═══ Material for this exercise ═══

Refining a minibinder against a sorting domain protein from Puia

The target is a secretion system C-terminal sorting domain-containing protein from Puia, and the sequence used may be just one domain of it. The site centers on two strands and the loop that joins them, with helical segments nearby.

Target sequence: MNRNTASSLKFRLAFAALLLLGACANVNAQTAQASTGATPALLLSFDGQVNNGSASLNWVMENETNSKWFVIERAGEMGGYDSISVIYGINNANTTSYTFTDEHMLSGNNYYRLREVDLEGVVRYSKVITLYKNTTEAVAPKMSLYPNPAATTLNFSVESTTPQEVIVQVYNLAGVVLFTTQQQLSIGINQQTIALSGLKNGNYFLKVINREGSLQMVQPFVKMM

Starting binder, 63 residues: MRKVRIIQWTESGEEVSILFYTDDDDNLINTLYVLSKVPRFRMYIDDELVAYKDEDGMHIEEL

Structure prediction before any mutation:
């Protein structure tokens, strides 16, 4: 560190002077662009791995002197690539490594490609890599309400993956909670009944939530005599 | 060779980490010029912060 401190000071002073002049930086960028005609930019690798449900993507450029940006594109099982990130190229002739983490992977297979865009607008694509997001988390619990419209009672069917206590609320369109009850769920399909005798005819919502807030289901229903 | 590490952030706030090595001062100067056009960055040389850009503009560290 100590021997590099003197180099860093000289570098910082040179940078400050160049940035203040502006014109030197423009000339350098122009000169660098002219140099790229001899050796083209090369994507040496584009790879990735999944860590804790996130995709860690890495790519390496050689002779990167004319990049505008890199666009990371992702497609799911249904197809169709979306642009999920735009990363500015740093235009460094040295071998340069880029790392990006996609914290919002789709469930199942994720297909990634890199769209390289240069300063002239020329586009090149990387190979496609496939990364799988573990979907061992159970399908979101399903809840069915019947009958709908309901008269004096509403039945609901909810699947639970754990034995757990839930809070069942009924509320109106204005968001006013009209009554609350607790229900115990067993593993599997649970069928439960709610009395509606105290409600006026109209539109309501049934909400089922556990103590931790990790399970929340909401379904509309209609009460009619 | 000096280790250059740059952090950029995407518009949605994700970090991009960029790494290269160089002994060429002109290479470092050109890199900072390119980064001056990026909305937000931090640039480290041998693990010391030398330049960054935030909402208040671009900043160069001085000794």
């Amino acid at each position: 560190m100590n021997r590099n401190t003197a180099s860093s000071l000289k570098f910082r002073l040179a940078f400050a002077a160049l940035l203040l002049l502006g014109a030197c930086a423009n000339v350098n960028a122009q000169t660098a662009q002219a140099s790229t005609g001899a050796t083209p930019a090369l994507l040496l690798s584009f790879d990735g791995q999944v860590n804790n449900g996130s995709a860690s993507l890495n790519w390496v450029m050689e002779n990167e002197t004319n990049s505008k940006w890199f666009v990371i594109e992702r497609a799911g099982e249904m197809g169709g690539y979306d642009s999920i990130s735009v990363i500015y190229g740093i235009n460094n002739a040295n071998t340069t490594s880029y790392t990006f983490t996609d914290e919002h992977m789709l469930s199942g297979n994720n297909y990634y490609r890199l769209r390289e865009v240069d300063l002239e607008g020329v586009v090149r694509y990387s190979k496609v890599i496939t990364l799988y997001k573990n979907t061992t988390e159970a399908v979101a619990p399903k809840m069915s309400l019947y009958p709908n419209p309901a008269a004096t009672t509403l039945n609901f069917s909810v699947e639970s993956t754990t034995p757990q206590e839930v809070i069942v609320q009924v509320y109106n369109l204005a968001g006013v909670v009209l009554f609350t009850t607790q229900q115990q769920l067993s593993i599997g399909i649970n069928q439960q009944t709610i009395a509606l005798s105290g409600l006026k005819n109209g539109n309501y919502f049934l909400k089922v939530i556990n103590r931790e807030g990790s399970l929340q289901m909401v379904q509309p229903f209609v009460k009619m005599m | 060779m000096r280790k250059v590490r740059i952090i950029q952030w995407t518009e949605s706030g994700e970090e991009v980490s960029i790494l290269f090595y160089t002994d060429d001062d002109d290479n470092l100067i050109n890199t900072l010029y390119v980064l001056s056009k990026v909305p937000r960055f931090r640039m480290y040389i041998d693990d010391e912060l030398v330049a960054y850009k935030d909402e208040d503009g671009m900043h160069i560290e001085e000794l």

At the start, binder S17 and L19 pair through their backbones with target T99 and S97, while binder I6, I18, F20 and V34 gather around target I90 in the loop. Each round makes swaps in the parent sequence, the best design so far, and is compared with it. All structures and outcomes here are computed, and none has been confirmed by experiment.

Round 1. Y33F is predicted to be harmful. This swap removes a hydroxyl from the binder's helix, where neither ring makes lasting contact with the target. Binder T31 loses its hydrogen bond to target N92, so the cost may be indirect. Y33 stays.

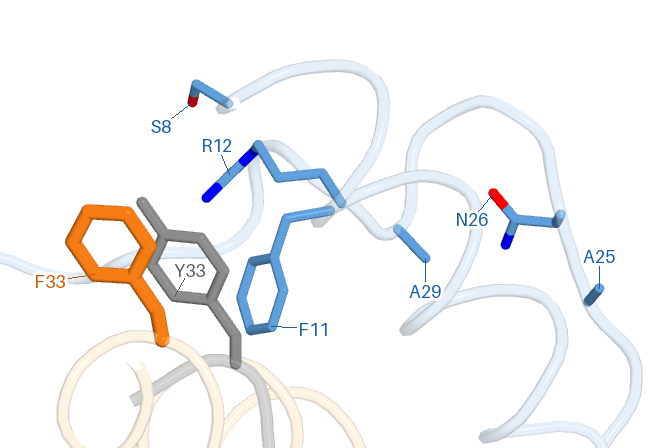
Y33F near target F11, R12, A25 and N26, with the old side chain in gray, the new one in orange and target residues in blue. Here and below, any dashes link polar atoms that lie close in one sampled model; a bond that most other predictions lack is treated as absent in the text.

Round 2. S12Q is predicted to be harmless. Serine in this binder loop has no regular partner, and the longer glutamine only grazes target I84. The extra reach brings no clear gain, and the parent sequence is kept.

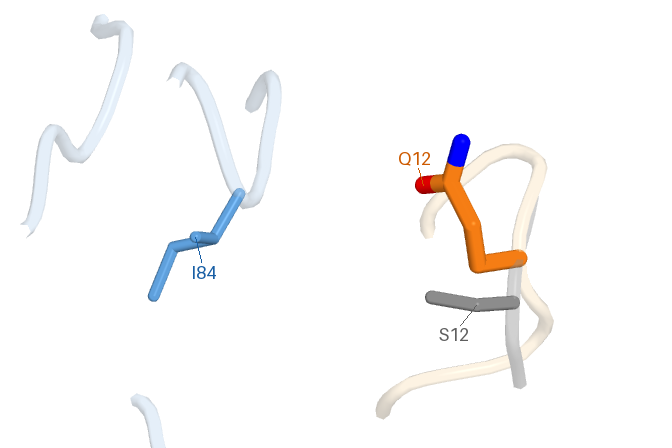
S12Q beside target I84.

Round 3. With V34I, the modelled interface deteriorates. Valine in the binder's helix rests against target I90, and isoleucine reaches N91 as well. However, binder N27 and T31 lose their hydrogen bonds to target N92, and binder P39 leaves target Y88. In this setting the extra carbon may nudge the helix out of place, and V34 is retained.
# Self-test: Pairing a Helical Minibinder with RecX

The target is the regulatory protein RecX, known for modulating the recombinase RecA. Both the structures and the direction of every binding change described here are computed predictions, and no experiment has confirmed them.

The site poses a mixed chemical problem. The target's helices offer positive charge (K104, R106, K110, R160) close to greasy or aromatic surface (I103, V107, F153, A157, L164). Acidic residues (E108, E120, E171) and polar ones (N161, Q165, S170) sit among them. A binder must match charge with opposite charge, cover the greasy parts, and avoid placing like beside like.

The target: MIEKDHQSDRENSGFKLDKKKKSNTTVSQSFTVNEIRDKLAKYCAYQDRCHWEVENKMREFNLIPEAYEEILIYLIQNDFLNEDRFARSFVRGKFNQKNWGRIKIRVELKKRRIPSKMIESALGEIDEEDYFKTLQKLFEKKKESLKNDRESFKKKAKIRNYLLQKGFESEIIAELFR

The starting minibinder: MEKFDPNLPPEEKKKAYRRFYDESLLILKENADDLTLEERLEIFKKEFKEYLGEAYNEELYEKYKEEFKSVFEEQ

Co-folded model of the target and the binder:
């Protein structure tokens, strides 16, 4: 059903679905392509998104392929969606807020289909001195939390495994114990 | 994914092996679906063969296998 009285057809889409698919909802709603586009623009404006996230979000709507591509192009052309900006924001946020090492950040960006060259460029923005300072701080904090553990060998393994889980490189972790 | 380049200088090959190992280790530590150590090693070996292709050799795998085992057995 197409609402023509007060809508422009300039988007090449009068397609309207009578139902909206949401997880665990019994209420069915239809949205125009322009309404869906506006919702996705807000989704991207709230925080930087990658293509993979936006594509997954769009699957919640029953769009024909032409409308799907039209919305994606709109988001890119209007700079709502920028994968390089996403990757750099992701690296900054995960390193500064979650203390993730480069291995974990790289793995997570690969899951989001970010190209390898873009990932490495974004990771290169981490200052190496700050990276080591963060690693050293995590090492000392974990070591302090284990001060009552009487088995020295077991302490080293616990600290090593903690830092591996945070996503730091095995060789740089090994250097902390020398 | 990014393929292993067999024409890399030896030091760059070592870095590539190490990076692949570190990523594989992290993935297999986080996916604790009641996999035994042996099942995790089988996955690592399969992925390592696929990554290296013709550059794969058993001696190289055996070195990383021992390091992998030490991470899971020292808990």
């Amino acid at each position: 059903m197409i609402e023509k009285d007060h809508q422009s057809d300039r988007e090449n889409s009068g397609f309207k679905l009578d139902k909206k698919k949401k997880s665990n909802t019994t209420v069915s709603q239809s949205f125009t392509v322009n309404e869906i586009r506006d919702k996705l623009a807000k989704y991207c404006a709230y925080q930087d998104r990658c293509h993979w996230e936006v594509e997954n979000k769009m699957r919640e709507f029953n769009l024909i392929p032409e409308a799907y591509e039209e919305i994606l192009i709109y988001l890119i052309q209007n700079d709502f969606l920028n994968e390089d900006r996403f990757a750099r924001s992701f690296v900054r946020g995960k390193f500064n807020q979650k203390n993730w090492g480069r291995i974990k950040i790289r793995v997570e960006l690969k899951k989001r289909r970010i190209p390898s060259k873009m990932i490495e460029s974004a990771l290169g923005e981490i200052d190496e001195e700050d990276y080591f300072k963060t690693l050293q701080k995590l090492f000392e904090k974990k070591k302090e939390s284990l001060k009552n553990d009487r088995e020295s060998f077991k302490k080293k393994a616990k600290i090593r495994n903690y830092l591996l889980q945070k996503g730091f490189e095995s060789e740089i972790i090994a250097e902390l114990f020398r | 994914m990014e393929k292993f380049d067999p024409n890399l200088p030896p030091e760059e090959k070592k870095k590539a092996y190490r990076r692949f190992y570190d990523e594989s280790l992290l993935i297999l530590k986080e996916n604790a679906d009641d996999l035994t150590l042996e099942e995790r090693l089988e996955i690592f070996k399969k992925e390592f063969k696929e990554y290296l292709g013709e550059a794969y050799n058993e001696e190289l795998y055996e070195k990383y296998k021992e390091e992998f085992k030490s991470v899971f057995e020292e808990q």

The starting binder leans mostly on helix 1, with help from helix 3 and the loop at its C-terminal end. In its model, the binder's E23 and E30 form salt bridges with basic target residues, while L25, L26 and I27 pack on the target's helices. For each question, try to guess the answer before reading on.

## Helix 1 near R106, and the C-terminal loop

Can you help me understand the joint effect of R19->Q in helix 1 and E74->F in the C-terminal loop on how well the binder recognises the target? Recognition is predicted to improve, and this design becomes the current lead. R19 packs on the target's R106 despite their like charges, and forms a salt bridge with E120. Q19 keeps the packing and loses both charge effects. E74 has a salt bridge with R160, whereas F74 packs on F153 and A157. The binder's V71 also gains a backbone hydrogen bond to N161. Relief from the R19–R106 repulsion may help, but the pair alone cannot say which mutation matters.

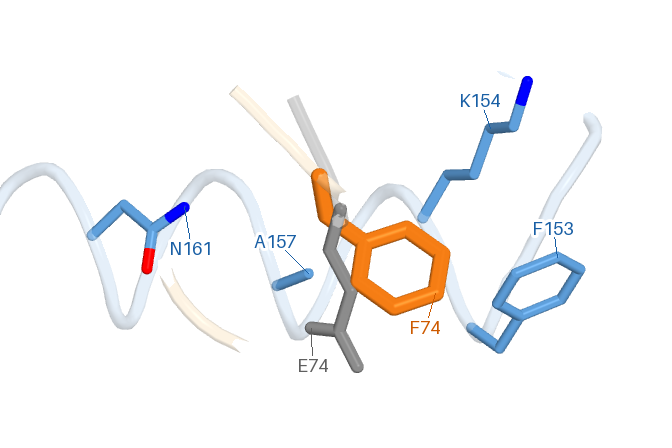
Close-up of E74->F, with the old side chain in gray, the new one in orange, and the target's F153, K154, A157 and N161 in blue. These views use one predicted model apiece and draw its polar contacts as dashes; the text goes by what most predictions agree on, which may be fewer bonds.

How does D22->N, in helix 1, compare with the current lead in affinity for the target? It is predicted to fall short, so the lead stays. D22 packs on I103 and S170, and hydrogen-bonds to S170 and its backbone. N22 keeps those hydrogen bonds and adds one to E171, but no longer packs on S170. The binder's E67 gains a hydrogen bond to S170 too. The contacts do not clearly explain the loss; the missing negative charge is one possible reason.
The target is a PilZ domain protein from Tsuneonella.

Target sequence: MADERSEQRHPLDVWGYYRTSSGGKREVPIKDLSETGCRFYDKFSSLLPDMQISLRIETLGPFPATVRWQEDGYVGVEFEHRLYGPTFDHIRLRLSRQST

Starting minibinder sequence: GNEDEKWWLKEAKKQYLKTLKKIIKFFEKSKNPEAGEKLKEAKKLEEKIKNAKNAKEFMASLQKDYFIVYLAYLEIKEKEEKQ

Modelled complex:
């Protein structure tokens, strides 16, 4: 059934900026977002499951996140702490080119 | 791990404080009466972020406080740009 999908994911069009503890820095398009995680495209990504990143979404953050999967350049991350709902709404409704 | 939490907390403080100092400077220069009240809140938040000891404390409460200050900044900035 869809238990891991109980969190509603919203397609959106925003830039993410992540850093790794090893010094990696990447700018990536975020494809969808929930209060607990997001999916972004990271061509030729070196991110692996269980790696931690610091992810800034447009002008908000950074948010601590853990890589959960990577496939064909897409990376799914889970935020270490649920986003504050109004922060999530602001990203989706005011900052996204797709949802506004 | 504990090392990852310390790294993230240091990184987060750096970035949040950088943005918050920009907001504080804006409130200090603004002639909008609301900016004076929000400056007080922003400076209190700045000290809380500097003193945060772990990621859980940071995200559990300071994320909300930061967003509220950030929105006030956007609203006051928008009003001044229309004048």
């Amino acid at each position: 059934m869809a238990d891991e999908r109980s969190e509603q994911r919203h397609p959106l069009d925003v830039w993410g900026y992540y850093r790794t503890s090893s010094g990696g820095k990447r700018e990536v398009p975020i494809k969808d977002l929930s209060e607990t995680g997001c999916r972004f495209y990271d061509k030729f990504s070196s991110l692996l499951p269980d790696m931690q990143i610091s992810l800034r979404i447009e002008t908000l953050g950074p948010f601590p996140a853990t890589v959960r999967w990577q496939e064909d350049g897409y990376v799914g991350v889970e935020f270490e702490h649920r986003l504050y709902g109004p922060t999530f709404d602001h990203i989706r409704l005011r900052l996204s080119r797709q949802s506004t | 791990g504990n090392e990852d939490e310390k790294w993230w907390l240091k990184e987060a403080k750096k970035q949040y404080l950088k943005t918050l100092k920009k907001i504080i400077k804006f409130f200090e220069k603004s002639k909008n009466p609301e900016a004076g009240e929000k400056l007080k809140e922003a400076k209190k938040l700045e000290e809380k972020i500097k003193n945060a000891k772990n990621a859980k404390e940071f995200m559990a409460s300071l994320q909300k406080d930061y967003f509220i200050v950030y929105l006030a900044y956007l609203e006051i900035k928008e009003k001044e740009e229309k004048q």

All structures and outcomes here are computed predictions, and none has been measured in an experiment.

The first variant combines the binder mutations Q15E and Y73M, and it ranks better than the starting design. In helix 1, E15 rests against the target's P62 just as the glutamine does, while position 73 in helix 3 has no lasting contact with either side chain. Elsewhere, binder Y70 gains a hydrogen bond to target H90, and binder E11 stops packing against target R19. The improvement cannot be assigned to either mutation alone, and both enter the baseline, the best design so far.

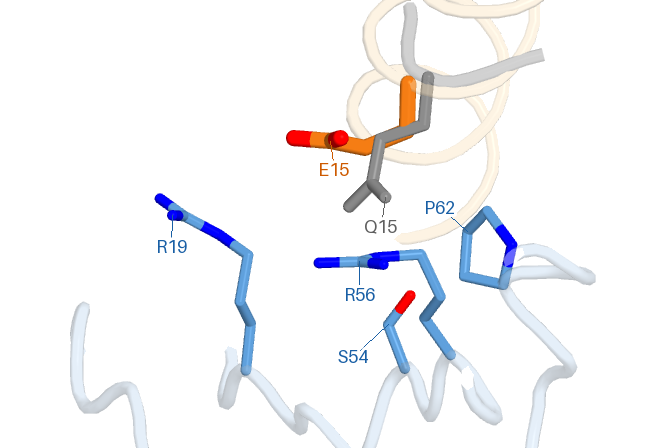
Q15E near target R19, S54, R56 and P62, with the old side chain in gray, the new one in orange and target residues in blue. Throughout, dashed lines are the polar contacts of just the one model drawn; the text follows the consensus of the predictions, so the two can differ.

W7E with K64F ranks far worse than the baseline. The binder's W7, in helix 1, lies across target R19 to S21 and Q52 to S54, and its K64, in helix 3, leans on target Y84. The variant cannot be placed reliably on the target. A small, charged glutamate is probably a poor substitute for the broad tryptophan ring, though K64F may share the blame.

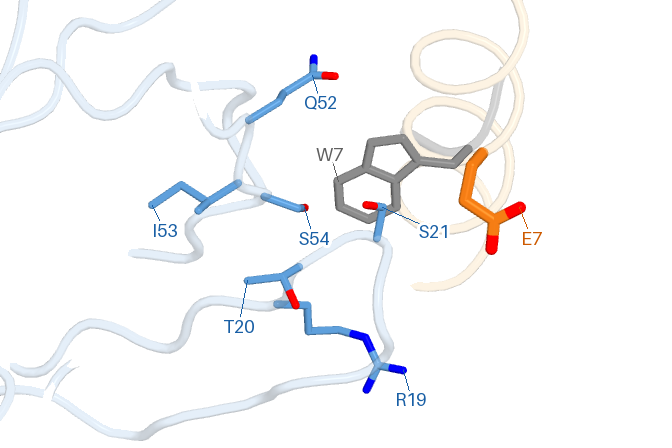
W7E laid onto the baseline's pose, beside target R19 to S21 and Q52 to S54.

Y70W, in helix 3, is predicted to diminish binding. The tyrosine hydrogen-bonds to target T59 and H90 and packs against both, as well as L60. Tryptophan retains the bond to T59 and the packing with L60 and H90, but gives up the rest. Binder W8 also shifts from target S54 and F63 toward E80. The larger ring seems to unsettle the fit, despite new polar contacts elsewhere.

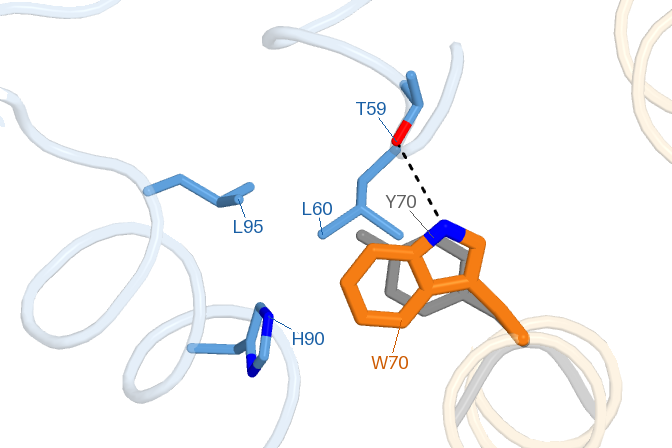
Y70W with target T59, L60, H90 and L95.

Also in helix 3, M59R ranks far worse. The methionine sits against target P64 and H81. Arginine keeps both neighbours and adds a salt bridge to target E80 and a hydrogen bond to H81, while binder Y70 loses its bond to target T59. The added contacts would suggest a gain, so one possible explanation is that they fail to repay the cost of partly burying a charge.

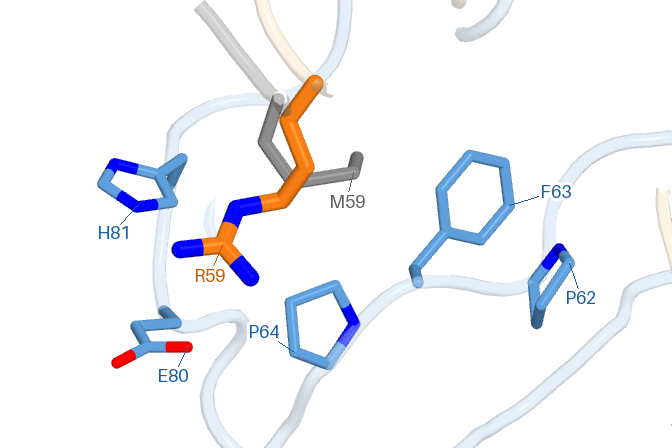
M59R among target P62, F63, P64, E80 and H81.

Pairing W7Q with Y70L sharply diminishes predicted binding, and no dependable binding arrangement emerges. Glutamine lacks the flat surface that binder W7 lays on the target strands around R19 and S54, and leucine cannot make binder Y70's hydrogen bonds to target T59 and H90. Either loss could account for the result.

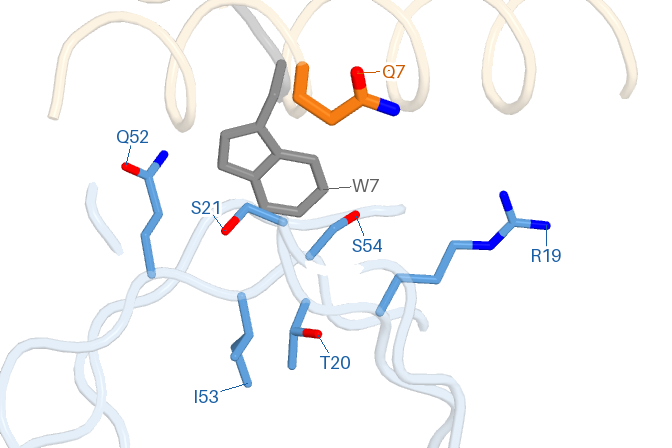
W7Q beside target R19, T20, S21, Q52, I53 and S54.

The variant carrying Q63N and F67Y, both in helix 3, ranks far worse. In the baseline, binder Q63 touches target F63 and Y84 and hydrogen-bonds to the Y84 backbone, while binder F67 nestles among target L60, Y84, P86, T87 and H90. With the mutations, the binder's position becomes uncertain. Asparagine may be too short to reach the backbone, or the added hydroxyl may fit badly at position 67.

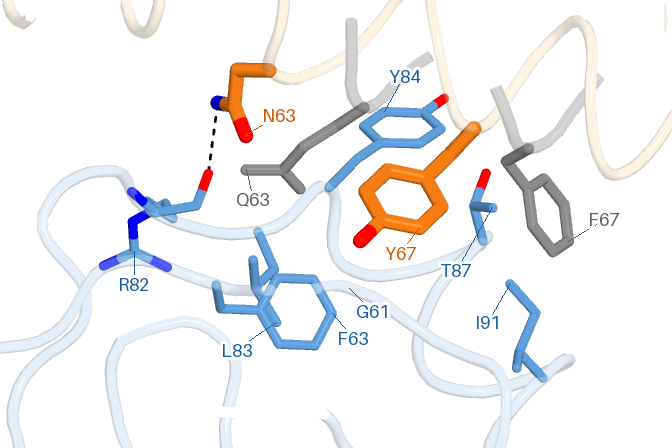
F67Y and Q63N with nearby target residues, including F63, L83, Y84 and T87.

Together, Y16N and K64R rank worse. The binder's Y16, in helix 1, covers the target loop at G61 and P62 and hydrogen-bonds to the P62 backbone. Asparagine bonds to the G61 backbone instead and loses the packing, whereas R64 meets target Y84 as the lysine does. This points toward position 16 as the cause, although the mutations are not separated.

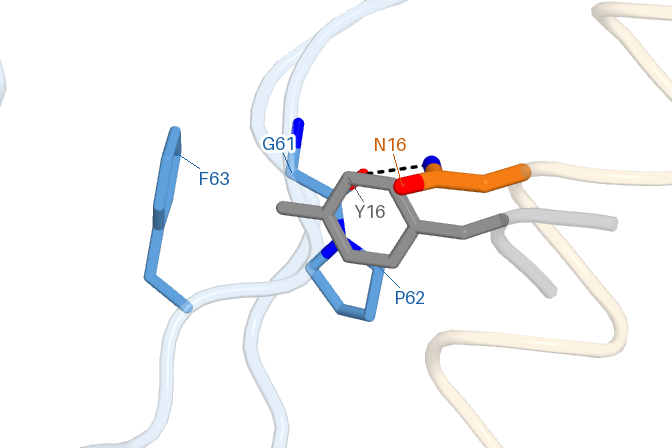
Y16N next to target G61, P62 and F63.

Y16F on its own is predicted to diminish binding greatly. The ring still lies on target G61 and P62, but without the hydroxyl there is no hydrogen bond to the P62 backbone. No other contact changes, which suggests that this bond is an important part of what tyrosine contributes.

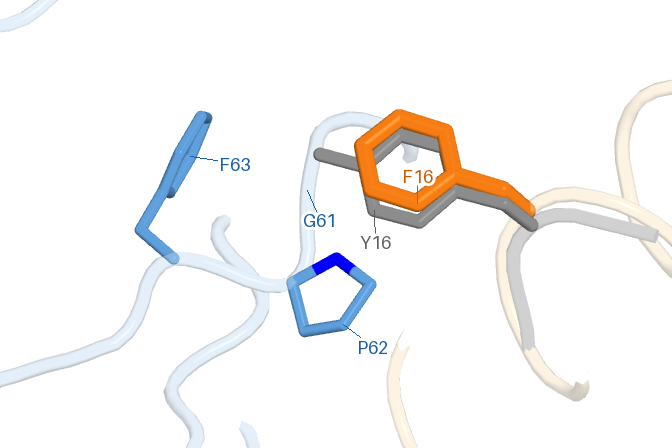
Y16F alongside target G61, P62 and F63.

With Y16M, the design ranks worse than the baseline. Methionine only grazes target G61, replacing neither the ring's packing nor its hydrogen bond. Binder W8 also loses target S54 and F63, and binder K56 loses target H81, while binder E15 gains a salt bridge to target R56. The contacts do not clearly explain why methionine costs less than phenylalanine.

═══

== Work task ==
Return only the number of lines above that include "Pairing".

== Response to the task ==
2